按照規定,公司總裁和董事長都必須接受培訓,而且也必須接受考核。所以上市輔導一開始,林友柏和張新國也毫無例外地加入了培訓營。
林友柏對這些東西自然是滾瓜爛熟,論專業程度,上麵講課的老師能及他十分之一就不錯了。他要做的,不過是做做聚精會神的樣子罷了。而身為董事長的張新國就慘了。可憐他年逾六十,戴著副老花鏡,皺著有些花白的眉頭,一手捧著本中華字典,一手握著派克筆,看著黑板上的講義刷刷地記個不停,嘴裏還不時地自言自語,這副景象饒是林友柏見了,都不免有些望而生憐。
嚴格地說,張新國的學曆頂多也就中學肄業。當年剛上初中,就趕上了文化大GEMING,向來喜歡挑頭的他在全縣第一個跳出來做了MAO主席的“忠誠衛士”,並迅速成為遠近知名的“紅小將”。課堂上揪老師頭發、下課後找“修正派”武鬥、大晚上往知識分子家裏扔鞭炮,這些事沒少幹,就是沒好好上過課。等風潮過去,他乘著改革的春風,仗著********的老爹撐腰,又成了當地一霸。他滿以為這輩子都不會去上什麼勞什子的學了,沒想到世事難料,老了老了他又重回課堂了。

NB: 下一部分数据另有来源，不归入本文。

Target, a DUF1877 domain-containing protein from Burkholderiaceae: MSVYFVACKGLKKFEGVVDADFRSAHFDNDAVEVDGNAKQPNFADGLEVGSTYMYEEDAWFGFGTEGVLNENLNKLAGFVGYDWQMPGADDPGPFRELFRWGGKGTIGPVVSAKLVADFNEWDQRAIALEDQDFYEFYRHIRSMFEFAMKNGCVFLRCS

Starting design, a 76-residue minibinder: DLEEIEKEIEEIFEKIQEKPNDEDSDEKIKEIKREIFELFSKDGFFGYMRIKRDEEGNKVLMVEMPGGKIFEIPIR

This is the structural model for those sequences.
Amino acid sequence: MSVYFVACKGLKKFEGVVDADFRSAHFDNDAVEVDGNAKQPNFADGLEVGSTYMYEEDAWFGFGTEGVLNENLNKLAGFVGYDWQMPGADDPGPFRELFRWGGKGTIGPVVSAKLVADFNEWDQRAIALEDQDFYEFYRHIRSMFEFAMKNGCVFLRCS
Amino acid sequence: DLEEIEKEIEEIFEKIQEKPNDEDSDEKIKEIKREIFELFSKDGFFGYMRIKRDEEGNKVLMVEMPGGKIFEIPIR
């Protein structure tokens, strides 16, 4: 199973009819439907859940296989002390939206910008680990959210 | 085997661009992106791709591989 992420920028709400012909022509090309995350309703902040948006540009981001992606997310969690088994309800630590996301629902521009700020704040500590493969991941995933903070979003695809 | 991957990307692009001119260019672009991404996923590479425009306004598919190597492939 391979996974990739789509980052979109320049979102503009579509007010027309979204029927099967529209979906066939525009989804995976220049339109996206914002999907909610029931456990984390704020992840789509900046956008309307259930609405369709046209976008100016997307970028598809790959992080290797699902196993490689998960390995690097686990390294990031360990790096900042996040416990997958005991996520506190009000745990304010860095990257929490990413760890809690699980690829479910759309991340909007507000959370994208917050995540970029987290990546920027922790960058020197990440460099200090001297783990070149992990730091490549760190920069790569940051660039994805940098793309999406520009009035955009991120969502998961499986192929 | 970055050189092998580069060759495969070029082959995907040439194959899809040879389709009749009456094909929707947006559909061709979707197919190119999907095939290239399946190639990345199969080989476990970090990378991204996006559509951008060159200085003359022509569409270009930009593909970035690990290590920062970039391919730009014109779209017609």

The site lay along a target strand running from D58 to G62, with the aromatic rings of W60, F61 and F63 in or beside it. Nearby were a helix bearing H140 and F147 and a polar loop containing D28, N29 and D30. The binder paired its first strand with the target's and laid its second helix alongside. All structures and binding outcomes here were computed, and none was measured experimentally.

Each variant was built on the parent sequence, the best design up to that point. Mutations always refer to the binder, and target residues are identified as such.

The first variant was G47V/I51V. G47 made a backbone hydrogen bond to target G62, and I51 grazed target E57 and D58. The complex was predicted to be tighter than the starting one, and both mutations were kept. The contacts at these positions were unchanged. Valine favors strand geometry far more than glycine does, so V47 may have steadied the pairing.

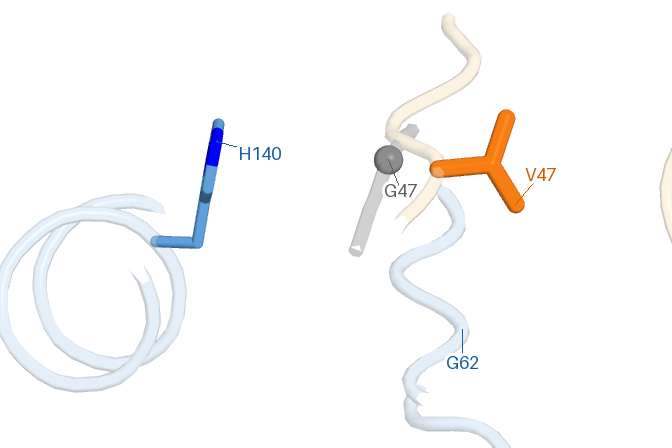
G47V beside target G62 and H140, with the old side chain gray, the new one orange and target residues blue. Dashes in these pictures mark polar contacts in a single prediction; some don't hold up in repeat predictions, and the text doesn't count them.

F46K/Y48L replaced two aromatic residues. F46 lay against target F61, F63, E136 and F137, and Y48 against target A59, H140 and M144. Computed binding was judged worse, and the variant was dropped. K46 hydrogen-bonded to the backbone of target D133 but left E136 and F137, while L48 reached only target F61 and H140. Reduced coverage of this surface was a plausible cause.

更過分的是,這幾個培訓老師不但喜歡冷不丁地提問,還經常點名讓他來回答。雖然他有管理公司的經驗,財務報表什麼的至少能看懂,但上市涉及的知識比普通的公司管理要專業百倍,讓他如何一下就懂?好幾次他都回答不上來,在滿屋子手下的注視下,像個小學生般杵在當場,著實讓他有些“老羞成怒”。要擱十幾二十年前,估計他又要掀桌子砍人了。
不過,羞歸羞怒歸怒,看看坐在前麵的女兒清秀的背影,再看看旁邊林友柏專注的神情,他心裏就好受多了。

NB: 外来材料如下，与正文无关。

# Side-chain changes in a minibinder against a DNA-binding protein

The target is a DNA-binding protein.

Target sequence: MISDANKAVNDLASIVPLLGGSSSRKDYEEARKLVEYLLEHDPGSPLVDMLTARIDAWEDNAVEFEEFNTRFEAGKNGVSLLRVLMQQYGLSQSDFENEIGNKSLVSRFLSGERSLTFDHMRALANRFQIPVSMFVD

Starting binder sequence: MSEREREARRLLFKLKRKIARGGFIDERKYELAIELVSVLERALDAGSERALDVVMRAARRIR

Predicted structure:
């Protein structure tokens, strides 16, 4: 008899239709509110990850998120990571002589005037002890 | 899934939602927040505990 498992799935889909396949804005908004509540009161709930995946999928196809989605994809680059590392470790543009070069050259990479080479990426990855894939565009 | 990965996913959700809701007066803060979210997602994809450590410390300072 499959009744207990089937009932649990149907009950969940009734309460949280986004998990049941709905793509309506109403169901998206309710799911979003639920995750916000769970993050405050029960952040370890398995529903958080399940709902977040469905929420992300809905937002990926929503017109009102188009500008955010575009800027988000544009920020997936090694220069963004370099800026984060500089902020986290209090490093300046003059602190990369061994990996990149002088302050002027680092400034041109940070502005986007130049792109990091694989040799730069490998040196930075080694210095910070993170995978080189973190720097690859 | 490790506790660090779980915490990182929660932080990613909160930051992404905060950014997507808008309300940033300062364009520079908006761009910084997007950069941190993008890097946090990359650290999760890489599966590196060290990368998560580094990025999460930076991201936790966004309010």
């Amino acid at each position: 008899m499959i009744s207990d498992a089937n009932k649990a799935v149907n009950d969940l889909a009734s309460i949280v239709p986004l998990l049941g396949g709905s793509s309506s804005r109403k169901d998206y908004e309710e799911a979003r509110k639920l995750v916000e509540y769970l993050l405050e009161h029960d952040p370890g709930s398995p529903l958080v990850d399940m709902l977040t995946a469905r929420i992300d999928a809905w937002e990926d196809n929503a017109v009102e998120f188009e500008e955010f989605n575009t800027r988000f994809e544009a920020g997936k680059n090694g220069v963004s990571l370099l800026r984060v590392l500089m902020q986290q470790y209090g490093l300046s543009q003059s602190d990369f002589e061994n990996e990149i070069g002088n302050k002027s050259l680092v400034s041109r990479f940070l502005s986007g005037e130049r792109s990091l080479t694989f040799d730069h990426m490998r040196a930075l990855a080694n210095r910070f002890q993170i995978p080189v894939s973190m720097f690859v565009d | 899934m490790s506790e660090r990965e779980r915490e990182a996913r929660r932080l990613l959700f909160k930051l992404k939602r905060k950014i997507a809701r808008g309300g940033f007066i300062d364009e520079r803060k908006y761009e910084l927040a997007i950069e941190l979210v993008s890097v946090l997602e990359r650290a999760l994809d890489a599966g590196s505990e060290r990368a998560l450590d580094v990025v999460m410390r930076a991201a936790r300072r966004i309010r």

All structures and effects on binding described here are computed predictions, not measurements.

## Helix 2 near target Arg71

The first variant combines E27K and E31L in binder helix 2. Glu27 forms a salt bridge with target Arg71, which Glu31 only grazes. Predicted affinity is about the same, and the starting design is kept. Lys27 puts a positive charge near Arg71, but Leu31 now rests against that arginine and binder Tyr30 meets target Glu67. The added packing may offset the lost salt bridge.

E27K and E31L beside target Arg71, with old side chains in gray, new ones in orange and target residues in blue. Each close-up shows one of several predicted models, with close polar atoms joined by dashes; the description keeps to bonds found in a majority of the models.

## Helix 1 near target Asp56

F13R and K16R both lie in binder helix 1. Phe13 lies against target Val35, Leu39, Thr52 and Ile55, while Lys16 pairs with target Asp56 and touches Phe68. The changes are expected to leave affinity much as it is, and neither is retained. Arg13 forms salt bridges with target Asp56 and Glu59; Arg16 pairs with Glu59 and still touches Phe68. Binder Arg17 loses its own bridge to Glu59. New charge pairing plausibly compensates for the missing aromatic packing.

“勞什子的,老子就當回爐再造了。乖女婿,為了給你站台,我可是老臉都不要了啊,你可別讓我失望!”
張新國這邊不好過,豐雲的其他高管又能好過到哪去?論文化程度,張新國這初中肄業文憑在豐雲的高管中還算是高的。除了財務部和企劃部,其他部門比如營銷部田力、汪有財,那都是小學三五年級報紙剛能看懂就輟學的主兒,在這裏幾乎就是聽天書一般。無奈這次培訓老大親自督陣,他們也隻能硬著頭皮,刷刷刷地先把筆記記下來再說。
到了晚上,第一次隨堂考結束後,培訓師一臉訝異地宣布,總裁林友柏的成績是滿分!
這在他們的執教生涯中前所未見。平心而論,在林友柏囑咐下特意加大了難度的這次考試,即便是天天在證券公司上班的專業人員,也未必能考滿分。

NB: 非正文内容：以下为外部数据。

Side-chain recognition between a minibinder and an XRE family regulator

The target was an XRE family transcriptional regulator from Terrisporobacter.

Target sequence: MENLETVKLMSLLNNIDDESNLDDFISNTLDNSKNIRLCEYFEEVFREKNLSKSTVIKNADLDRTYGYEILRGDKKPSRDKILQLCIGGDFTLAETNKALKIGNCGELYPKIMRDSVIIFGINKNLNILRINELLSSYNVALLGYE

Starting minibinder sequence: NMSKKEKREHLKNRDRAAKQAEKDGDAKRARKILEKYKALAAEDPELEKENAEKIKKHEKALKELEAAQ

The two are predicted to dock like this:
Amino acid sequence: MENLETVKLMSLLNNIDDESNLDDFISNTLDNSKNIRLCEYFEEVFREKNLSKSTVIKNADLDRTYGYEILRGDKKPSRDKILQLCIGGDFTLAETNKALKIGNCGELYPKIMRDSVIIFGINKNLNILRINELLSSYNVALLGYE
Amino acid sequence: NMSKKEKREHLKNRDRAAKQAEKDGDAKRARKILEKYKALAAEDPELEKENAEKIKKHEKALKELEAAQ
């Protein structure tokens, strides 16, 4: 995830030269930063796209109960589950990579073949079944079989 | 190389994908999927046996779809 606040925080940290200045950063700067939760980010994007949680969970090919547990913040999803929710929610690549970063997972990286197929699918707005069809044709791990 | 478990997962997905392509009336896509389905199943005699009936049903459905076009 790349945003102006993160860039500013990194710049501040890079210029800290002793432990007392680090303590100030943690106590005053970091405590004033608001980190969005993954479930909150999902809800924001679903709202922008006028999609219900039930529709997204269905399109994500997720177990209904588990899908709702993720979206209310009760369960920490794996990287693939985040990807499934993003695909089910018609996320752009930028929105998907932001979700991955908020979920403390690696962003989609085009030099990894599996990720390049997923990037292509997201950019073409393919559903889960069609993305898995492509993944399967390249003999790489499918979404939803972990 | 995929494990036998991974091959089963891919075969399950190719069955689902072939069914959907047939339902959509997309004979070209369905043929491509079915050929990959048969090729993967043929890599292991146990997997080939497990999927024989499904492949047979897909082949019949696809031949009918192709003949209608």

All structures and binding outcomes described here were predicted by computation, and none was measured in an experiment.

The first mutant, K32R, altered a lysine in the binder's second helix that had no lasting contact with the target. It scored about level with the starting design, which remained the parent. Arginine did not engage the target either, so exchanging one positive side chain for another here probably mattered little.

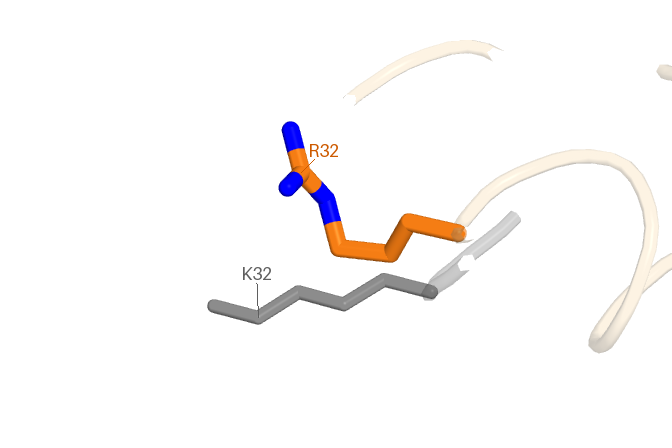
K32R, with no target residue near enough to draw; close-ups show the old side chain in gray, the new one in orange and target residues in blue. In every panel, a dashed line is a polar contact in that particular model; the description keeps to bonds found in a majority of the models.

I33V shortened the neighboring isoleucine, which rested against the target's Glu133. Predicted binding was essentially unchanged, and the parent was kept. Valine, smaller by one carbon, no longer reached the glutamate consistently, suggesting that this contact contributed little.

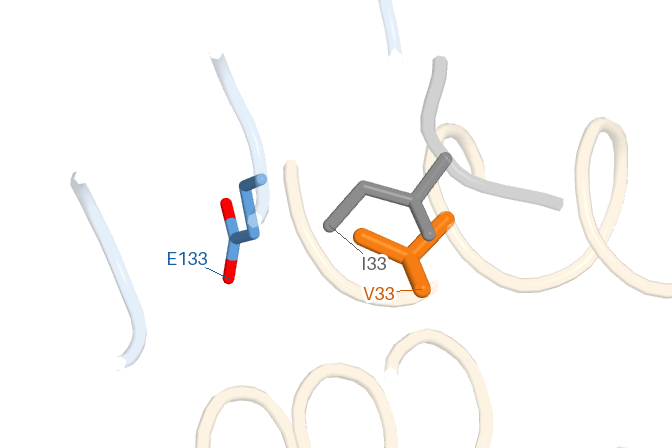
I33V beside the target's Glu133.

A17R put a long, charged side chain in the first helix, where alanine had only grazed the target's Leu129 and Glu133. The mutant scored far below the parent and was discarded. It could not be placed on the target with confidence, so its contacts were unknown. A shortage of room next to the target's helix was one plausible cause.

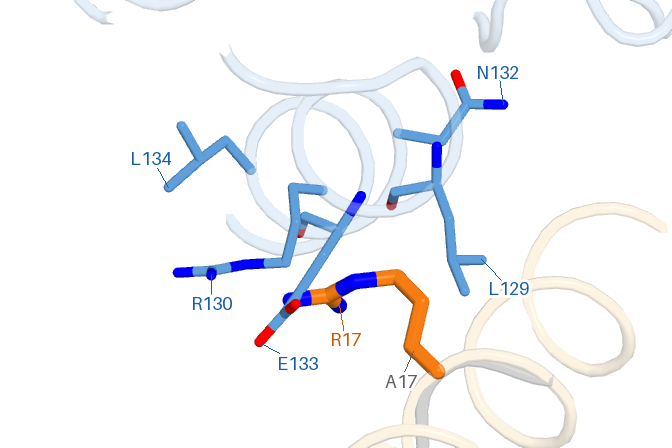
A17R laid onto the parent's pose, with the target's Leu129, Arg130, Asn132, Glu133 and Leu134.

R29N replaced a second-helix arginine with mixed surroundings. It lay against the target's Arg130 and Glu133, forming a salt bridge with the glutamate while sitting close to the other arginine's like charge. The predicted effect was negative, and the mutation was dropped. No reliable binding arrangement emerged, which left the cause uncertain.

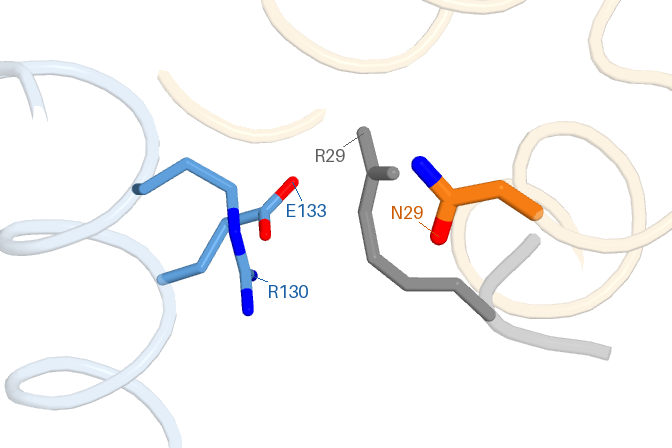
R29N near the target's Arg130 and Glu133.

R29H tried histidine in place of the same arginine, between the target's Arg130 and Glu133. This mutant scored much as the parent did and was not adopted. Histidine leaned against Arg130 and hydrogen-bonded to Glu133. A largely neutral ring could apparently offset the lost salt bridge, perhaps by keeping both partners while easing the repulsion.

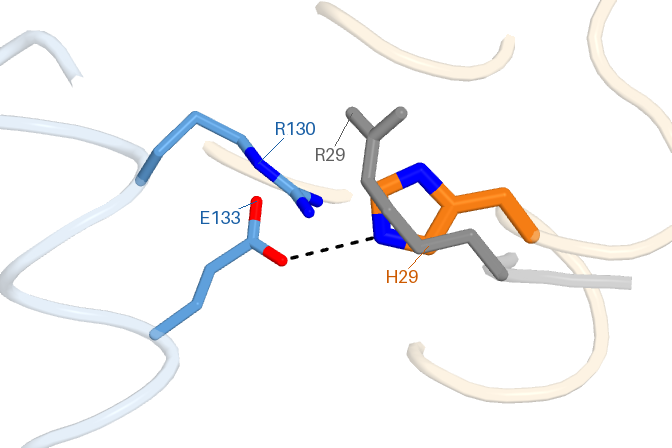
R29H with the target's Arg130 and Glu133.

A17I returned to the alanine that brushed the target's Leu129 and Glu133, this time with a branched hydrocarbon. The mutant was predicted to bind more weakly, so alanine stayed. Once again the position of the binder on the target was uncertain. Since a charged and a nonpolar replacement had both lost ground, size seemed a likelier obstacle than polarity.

這個消息一經宣布,底下頓時鴉雀無聲。如果說之前林友柏在他們眼裏的形象隻是“有手腕”的話,那麼這時候他在眾人眼裏就顯得有些“看不懂”了。
“他到底什麼來頭?”這是所有人心裏共同的疑問。
豐雲這邊,不出林友柏的預料,所有高管,除了財務總監張靜,其他人全軍覆沒。
當眾人看到自己卷子上的分數後,被臨時用作課堂的會議室裏就開始哀鴻遍野了。
“這都什麼運氣,我吃奶得勁都用上了,就特麼差3分!”企劃總監鄭林的抱怨還算比較文明。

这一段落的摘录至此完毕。